ULyS^{3}ES
- Established: 2019
- Field of research: Space technology
- Location: Quezon City, Philippines
- Affiliations: Department of Science and Technology
- Operating agency: Advanced Science and Technology Institute

= University Laboratory for Small Satellites and Space Engineering Systems =

The University Laboratory for Small Satellites and Space Engineering Systems (abbreviated and stylized as ULyS^{3}ES) is a space research complex of two buildings.

==History==
ULyS^{3}ES was joint project of the University of the Philippines Diliman and the Department of Science and Technology Advanced Science and Technology Institute (DOST-ASTI). The project costing about was funded through DOST Grants-in-Aid in 2016. At that time, the facility was meant to augment the PHL-Microsat program which was later succeeded by the Space Technology and Applications Mastery, Innovation and Advancement (STAMINA4Space) Program as well as to encourage people to take up a career in space technology.
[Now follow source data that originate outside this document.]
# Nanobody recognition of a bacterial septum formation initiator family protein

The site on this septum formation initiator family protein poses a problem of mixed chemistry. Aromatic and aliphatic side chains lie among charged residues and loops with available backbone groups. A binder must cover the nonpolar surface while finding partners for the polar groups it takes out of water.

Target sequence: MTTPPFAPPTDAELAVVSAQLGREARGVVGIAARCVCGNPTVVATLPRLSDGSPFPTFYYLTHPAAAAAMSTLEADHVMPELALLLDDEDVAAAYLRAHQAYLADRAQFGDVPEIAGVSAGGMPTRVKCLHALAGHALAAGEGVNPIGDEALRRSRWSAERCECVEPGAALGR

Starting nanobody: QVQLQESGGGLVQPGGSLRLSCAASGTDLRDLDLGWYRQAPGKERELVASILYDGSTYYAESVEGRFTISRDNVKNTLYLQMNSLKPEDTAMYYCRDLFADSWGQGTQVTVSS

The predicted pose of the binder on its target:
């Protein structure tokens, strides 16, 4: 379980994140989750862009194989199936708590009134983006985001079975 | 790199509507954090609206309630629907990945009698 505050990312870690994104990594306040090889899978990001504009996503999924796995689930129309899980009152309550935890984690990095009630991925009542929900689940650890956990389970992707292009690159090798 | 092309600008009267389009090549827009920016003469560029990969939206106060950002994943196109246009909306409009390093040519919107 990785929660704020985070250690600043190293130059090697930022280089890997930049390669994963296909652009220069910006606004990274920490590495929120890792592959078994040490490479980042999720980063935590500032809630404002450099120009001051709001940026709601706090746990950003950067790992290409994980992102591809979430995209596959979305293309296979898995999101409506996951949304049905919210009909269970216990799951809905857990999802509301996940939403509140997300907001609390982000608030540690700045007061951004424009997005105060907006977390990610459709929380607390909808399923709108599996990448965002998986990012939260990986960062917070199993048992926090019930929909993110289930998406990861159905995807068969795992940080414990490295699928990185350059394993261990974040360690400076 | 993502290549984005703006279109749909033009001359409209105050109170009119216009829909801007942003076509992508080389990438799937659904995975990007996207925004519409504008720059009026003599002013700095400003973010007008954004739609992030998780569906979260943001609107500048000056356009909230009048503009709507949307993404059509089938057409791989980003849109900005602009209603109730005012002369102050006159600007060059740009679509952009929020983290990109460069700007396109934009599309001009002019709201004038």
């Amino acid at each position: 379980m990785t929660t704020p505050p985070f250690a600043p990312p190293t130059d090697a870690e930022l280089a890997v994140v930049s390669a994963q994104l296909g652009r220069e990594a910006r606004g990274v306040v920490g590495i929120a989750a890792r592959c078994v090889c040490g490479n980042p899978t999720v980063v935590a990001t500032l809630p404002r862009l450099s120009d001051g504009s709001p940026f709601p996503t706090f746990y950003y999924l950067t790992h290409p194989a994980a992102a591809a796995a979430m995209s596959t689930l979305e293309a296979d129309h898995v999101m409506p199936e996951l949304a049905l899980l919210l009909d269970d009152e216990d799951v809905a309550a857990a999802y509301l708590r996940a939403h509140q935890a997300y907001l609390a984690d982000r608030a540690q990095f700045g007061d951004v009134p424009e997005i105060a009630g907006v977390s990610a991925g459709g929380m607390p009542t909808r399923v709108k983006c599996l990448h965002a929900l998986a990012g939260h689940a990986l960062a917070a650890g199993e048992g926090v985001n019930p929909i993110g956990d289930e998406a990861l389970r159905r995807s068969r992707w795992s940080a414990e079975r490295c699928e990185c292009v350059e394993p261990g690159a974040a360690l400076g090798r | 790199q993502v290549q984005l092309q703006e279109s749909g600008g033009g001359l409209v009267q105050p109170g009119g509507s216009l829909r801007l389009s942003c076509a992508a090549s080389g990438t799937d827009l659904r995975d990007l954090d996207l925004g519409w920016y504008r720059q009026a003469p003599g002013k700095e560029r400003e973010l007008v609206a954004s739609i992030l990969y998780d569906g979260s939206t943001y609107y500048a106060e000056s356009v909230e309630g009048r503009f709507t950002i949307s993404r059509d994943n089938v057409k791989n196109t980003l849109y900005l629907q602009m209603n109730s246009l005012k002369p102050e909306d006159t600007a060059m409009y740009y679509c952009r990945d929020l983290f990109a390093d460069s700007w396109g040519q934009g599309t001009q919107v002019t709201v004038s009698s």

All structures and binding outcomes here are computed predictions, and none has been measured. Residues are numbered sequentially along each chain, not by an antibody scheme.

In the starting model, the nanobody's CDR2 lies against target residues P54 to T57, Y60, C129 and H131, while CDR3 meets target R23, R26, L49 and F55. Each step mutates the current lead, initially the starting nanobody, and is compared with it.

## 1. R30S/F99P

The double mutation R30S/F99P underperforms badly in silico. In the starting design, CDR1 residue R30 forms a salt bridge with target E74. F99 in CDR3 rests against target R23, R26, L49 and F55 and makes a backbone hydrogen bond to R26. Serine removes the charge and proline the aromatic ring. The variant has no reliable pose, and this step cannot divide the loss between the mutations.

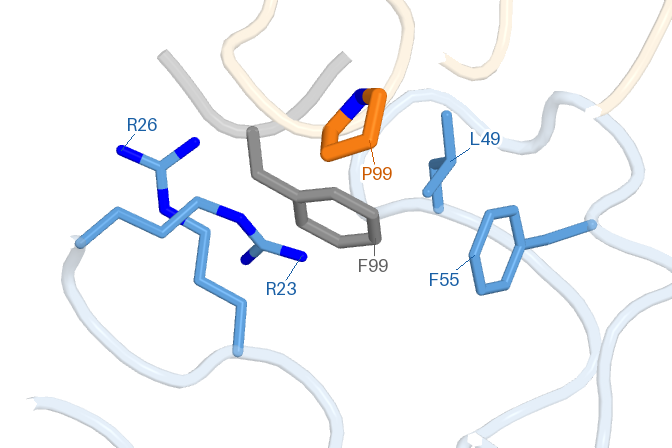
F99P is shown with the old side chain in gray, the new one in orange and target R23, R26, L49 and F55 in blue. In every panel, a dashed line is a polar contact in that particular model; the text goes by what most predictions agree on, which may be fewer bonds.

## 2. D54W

It opened on August 31, 2019.

==Facilities==
ULyS^{3}ES consists of two buildings designated as ULyS^{3}ES-1 and ULyS^{3}ES-2which hosts equipment and facilities that would allow the designing and development of small satellites and the testing and implementation of satellite bus and payload systems. It hosts a full anechoic chamber (FAC) to aid in measuring antenna radiation patterns and hasten the development of satellite communication systems. It also has a separate temperature and humidity test chamber.